• What the task requires:
Repeat verbatim, and only, the lines of the data below, beginning at the line that contains "The p.Glu6Ile site, with" and stopping after the line that contains "Next, p.Glu6Arg/p.Arg12Leu changed".

Dataset records:
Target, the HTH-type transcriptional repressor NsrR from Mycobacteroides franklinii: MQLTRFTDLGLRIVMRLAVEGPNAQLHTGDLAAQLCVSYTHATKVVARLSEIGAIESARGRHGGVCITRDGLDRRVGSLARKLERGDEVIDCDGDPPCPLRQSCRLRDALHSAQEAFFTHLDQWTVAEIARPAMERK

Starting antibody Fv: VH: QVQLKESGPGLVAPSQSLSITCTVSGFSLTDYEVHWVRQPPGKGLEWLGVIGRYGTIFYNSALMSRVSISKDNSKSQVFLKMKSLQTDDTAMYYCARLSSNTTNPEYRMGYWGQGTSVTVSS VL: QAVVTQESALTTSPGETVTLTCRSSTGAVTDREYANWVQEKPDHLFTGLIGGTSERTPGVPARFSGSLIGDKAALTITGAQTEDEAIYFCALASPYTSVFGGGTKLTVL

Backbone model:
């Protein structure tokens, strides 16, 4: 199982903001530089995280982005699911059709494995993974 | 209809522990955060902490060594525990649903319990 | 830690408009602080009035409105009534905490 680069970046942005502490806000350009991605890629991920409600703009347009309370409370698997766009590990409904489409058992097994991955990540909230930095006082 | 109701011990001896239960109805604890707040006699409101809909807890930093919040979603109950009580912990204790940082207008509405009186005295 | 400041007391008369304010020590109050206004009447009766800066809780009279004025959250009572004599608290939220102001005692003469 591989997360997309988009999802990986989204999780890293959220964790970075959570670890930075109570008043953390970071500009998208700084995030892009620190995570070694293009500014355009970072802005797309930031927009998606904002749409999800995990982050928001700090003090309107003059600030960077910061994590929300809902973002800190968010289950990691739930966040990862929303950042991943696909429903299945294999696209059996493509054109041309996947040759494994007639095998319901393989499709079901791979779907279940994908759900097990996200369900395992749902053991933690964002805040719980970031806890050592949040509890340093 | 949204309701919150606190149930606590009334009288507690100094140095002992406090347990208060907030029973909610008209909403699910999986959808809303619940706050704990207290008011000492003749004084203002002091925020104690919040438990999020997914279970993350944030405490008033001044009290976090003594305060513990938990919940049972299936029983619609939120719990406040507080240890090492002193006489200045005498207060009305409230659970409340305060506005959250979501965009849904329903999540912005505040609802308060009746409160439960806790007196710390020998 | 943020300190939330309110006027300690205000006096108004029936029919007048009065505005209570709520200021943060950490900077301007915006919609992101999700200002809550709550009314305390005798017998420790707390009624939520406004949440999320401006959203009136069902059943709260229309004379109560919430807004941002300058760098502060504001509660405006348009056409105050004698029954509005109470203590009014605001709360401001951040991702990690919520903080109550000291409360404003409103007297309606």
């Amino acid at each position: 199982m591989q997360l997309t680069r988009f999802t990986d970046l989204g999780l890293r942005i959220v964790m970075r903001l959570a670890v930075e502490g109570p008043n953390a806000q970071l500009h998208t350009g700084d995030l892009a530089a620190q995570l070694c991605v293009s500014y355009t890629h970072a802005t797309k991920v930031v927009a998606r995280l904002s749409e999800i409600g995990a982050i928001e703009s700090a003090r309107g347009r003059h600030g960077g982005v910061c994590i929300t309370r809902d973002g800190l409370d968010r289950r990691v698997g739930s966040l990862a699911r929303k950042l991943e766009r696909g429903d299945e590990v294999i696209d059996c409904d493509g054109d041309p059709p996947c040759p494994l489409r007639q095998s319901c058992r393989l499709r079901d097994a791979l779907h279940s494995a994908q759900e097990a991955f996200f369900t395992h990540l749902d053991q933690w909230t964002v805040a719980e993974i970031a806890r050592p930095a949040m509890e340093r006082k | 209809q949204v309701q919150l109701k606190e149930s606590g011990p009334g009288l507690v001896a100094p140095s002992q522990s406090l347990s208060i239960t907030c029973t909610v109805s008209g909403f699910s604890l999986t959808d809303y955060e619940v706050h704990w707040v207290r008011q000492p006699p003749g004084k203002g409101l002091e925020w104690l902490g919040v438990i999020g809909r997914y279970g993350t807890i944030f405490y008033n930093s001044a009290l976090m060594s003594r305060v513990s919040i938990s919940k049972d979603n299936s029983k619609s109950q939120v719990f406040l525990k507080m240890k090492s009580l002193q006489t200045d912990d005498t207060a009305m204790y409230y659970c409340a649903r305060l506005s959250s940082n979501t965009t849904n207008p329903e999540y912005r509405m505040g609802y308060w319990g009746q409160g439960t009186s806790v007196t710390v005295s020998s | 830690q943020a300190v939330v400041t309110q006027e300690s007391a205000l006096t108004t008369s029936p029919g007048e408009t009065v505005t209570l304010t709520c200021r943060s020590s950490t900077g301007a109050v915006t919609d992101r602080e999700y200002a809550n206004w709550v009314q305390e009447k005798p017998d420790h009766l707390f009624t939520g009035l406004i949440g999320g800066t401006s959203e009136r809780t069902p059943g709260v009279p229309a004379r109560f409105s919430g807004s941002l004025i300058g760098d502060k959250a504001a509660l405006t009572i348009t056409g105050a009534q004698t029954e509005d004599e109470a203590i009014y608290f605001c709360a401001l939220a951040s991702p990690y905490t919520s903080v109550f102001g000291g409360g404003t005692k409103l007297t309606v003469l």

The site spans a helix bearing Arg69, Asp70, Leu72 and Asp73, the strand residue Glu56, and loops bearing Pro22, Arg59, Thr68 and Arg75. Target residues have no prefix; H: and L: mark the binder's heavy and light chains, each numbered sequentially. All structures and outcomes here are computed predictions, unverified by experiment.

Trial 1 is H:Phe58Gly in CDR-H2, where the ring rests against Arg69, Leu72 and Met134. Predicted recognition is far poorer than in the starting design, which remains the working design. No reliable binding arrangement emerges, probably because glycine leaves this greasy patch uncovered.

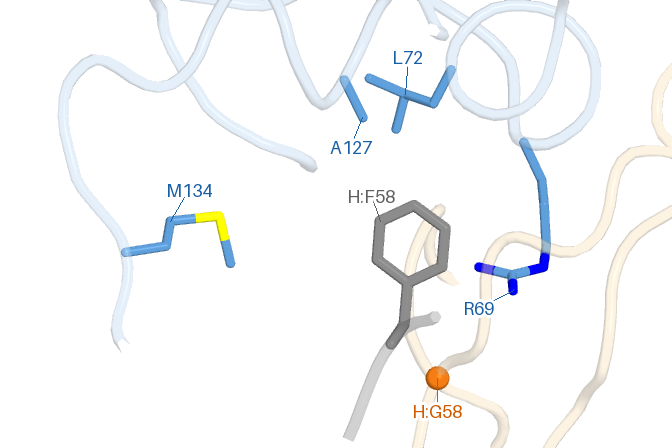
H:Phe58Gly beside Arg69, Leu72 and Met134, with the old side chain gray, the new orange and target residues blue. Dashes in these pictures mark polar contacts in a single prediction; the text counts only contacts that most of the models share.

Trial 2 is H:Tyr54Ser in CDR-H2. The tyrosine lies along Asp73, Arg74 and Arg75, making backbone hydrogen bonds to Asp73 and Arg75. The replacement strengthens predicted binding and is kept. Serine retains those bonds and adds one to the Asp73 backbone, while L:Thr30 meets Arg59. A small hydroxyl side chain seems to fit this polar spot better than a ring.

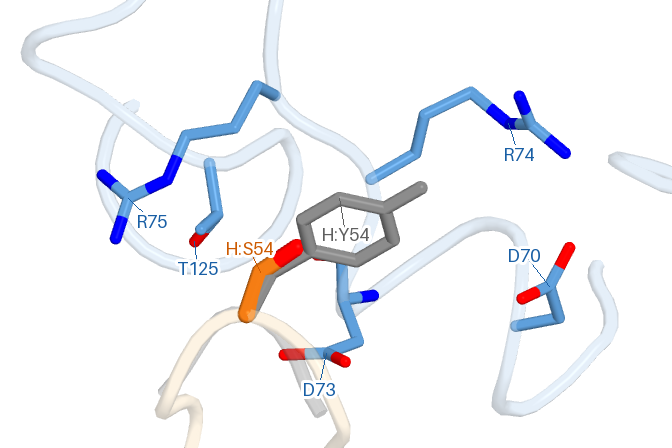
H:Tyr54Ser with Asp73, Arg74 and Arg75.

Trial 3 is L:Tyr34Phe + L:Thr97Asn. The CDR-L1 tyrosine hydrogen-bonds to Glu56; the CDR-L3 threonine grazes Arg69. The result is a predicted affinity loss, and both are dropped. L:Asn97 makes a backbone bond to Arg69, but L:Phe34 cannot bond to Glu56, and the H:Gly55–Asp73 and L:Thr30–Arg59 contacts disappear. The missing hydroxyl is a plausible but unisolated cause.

* * *

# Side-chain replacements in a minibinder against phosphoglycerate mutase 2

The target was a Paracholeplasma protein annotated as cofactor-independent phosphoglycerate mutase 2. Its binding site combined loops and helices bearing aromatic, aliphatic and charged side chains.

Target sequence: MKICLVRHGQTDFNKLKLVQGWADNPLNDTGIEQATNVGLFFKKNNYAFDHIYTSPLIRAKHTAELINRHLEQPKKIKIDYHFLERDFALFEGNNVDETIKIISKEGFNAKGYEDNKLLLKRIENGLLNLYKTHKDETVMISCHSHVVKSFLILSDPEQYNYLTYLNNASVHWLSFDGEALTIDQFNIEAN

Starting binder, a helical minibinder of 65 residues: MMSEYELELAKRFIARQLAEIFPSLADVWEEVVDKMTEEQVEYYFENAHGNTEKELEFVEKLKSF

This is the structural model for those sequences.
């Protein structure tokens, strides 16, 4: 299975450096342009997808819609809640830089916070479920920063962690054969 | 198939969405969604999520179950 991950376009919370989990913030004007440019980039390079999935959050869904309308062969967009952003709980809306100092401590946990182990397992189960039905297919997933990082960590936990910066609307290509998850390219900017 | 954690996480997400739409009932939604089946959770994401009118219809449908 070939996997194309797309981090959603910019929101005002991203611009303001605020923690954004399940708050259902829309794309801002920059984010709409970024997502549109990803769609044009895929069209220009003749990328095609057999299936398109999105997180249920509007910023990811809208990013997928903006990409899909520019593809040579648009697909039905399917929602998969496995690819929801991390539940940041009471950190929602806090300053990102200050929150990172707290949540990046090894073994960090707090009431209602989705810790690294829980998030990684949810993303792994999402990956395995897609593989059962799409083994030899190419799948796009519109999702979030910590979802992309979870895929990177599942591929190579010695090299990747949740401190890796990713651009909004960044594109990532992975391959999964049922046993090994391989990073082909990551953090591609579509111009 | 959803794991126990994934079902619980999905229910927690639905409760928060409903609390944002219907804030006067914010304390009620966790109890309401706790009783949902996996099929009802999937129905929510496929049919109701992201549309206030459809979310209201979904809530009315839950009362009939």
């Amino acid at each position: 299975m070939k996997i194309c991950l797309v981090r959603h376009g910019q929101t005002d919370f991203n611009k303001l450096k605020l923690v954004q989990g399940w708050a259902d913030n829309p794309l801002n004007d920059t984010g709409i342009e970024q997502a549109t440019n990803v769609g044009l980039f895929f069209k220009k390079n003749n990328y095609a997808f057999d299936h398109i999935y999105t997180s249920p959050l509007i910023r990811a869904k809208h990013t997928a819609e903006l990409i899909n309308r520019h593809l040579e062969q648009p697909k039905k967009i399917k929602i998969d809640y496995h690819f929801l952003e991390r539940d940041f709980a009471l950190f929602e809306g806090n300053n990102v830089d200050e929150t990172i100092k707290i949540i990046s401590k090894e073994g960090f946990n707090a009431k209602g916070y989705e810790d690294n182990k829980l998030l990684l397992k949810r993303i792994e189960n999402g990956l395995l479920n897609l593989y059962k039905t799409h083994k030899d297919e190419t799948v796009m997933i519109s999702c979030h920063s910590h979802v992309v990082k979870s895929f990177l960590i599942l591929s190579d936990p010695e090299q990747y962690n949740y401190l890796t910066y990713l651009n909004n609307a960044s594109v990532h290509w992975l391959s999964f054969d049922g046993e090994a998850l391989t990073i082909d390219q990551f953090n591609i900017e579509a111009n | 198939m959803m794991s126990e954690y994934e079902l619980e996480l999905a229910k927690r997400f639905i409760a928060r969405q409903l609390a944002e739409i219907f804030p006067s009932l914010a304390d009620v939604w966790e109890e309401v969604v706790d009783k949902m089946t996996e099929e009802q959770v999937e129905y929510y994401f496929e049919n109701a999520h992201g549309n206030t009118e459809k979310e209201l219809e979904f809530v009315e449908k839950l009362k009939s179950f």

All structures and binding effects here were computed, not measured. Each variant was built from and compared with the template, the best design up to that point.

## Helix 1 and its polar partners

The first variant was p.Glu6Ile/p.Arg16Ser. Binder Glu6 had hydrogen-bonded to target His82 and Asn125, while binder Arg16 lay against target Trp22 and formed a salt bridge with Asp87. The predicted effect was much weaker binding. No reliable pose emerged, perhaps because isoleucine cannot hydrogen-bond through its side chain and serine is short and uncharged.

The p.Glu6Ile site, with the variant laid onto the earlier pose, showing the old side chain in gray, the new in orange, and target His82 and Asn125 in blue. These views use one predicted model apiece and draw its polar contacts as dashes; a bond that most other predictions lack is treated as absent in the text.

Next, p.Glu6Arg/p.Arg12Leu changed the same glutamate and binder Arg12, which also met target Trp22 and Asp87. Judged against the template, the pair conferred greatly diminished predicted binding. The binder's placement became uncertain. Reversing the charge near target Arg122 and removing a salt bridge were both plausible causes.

• Response to this exercise:
The p.Glu6Ile site, with the variant laid onto the earlier pose, showing the old side chain in gray, the new in orange, and target His82 and Asn125 in blue. These views use one predicted model apiece and draw its polar contacts as dashes; a bond that most other predictions lack is treated as absent in the text.

Next, p.Glu6Arg/p.Arg12Leu changed the same glutamate and binder Arg12, which also met target Trp22 and Asp87. Judged against the template, the pair conferred greatly diminished predicted binding. The binder's placement became uncertain. Reversing the charge near target Arg122 and removing a salt bridge were both plausible causes.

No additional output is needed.